Work instructions: Locate, in the data below, the line that contains "Strand residue I4" and the line that contains "## L7->P/S20->F/F22->W/K33->G"; reproduce exactly those two lines and every line between them, nothing more.

[Opening Records for the exercise section]

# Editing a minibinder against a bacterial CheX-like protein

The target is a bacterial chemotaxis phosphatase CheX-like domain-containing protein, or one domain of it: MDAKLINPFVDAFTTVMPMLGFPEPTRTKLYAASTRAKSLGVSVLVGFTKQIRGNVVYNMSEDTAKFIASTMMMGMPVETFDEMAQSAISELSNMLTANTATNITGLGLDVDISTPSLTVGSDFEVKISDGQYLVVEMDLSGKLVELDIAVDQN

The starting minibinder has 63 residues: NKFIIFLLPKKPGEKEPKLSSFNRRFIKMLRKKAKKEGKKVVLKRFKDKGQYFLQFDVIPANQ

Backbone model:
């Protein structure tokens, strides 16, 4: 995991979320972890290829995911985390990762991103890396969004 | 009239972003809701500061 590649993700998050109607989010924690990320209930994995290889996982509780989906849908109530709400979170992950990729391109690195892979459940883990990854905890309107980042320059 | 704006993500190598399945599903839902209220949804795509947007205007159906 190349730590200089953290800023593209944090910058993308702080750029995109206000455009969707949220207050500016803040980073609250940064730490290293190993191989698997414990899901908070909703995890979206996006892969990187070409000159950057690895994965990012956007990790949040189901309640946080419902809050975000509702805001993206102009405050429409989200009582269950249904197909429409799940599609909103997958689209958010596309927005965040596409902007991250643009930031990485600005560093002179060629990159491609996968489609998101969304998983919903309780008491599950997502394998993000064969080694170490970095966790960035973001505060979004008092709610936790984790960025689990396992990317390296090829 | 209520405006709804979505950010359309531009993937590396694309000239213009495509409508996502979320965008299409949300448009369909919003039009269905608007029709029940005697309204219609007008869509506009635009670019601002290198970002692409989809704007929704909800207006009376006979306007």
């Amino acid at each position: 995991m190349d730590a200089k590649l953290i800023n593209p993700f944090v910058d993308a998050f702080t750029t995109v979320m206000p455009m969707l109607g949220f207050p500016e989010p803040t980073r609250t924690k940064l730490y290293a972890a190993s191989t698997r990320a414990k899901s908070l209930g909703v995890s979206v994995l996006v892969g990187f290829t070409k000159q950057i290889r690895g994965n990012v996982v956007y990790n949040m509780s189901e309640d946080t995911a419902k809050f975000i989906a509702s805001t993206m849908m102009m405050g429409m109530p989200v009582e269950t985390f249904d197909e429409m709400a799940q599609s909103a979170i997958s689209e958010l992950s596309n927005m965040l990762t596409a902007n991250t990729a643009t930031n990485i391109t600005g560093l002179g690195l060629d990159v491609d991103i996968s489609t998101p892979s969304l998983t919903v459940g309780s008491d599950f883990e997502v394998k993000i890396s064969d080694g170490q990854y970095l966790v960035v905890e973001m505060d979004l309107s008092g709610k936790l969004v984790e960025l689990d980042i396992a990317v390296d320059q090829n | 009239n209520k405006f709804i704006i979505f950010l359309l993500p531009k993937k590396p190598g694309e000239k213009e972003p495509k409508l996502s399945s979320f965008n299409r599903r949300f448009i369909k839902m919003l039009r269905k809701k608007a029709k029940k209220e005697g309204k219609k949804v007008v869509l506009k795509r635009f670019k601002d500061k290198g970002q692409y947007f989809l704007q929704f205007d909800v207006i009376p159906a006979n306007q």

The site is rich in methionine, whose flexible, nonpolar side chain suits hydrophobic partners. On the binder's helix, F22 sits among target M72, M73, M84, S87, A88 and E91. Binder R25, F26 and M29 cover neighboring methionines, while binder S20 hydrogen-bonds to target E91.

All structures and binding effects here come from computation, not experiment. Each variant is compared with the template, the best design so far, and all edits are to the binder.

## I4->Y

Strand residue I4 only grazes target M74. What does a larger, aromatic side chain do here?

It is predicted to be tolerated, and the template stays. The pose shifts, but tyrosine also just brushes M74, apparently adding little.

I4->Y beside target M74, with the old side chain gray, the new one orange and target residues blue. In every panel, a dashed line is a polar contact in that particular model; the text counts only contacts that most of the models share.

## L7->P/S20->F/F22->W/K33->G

[Closing Records for the exercise section]
[Opening Records for the exercise section]

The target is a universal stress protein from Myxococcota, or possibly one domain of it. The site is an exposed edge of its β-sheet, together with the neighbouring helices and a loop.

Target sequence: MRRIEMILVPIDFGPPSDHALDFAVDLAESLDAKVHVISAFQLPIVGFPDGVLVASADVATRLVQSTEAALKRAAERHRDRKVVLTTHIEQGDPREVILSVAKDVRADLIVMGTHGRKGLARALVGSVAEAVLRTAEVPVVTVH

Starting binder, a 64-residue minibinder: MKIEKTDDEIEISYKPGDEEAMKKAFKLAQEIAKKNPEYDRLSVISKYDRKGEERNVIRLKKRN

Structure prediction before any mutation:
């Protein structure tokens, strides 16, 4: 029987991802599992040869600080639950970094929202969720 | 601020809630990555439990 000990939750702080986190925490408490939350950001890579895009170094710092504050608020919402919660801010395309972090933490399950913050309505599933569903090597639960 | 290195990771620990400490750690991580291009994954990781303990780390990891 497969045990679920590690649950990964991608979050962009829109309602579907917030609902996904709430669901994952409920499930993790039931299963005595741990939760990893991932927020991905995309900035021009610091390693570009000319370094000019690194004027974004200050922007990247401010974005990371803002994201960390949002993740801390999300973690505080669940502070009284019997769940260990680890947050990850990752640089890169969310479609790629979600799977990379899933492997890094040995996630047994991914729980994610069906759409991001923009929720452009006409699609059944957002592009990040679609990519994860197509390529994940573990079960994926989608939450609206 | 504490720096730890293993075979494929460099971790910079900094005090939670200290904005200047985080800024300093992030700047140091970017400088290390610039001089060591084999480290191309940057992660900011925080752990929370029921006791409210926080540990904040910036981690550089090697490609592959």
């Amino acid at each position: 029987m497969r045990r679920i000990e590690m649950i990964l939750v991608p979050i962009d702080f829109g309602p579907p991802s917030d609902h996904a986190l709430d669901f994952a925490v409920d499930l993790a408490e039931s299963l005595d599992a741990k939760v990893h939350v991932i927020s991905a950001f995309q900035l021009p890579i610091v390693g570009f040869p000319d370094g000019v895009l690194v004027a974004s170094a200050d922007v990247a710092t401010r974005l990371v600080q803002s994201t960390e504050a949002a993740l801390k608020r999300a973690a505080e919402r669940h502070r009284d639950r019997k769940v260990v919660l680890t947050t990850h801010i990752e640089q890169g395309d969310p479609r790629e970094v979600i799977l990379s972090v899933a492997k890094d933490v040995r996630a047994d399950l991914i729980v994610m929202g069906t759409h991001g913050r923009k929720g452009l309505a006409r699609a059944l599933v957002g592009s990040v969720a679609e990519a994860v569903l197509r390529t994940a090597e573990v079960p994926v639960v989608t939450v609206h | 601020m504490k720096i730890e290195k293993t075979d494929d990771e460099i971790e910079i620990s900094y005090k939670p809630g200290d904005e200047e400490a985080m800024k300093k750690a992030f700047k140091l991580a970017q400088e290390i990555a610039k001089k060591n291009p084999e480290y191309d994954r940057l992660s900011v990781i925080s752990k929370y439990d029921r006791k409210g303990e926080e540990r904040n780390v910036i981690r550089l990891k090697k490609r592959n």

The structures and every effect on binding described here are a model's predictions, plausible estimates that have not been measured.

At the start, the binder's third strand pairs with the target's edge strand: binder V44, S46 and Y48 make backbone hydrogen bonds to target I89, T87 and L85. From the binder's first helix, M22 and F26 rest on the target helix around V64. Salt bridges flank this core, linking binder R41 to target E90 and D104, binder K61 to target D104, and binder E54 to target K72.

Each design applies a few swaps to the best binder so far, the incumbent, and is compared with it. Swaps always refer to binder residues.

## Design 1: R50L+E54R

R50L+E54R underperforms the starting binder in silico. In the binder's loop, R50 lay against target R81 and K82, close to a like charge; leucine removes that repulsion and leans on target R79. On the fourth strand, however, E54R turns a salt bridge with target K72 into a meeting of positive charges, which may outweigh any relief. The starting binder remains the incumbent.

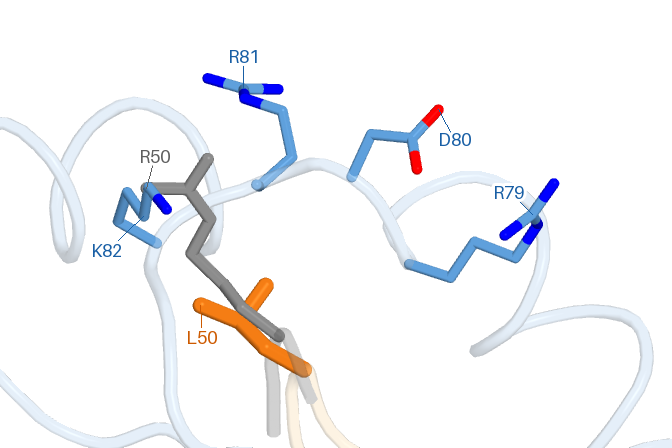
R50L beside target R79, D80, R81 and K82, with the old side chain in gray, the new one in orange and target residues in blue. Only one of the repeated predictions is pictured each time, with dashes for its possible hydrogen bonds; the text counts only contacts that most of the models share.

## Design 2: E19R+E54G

[Closing Records for the exercise section]

Solved exercise:
Strand residue I4 only grazes target M74. What does a larger, aromatic side chain do here?

It is predicted to be tolerated, and the template stays. The pose shifts, but tyrosine also just brushes M74, apparently adding little.

I4->Y beside target M74, with the old side chain gray, the new one orange and target residues blue. In every panel, a dashed line is a polar contact in that particular model; the text counts only contacts that most of the models share.

## L7->P/S20->F/F22->W/K33->G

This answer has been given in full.